** Required work **
With the pictures omitted, repeat exactly the lines below starting with the line that has "Phe44Arg and Arg40Gly" and going on through the line that has "Asp55Asn beside target Glu83 and Phe97.".

** Data **
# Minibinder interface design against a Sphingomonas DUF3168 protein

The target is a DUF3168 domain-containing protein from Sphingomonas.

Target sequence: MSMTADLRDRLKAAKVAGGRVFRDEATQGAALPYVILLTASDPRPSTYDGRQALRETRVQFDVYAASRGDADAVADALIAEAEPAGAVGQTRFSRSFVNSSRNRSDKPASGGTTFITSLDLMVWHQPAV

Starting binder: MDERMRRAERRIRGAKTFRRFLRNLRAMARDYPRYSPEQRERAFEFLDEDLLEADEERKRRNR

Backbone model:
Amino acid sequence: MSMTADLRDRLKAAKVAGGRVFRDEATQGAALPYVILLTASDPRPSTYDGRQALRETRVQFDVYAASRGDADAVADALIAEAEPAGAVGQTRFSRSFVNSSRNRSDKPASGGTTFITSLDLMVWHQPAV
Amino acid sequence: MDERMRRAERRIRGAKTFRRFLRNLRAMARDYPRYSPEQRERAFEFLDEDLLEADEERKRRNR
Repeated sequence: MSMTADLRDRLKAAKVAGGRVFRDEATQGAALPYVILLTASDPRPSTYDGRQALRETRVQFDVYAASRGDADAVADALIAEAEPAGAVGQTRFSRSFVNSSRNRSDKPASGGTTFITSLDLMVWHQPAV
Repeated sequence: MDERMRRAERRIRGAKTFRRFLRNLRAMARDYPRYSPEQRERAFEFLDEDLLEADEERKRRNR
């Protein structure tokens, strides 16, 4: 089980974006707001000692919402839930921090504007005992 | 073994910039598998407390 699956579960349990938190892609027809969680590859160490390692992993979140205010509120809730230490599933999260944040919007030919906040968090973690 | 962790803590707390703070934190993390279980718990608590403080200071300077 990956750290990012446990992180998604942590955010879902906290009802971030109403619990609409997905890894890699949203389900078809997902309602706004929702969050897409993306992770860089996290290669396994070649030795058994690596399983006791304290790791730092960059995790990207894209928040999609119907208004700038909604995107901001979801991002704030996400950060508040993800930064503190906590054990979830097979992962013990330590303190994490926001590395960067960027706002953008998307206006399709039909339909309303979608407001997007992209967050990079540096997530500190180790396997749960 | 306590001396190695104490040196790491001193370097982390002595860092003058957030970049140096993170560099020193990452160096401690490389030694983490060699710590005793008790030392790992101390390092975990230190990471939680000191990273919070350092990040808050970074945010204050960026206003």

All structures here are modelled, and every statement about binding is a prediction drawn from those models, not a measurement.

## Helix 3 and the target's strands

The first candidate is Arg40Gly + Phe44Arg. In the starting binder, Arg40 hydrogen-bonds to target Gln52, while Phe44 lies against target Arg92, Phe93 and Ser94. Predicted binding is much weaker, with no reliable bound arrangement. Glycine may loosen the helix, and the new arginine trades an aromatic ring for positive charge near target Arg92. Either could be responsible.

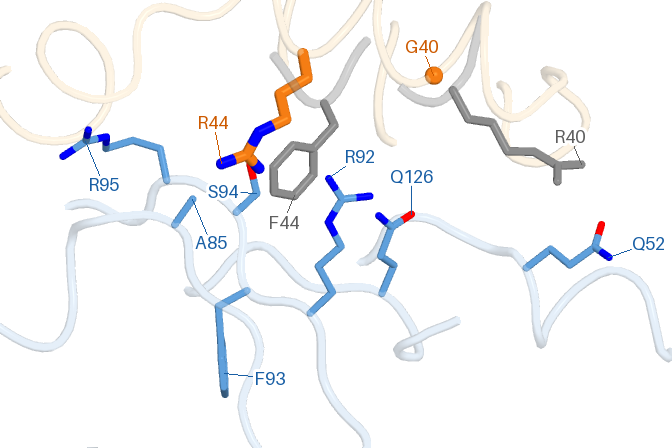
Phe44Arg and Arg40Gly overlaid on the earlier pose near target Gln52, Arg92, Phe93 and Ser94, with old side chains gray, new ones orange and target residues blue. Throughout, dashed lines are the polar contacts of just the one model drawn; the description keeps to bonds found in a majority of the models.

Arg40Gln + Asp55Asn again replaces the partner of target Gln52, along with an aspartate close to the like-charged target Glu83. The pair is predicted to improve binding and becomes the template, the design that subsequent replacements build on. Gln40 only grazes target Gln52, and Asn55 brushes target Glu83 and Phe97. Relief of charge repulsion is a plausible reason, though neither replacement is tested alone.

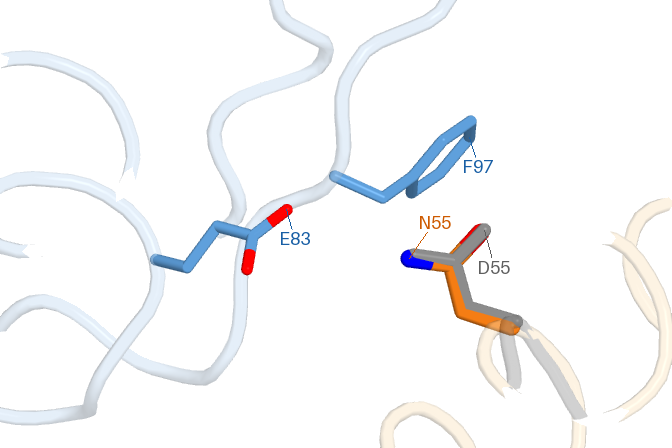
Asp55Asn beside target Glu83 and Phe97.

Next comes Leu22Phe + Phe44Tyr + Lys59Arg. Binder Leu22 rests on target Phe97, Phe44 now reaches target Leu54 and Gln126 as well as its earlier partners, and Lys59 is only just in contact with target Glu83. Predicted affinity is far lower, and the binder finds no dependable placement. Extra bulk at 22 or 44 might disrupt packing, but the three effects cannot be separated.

** Your solution **
Phe44Arg and Arg40Gly overlaid on the earlier pose near target Gln52, Arg92, Phe93 and Ser94, with old side chains gray, new ones orange and target residues blue. Throughout, dashed lines are the polar contacts of just the one model drawn; the description keeps to bonds found in a majority of the models.

Arg40Gln + Asp55Asn again replaces the partner of target Gln52, along with an aspartate close to the like-charged target Glu83. The pair is predicted to improve binding and becomes the template, the design that subsequent replacements build on. Gln40 only grazes target Gln52, and Asn55 brushes target Glu83 and Phe97. Relief of charge repulsion is a plausible reason, though neither replacement is tested alone.

Asp55Asn beside target Glu83 and Phe97.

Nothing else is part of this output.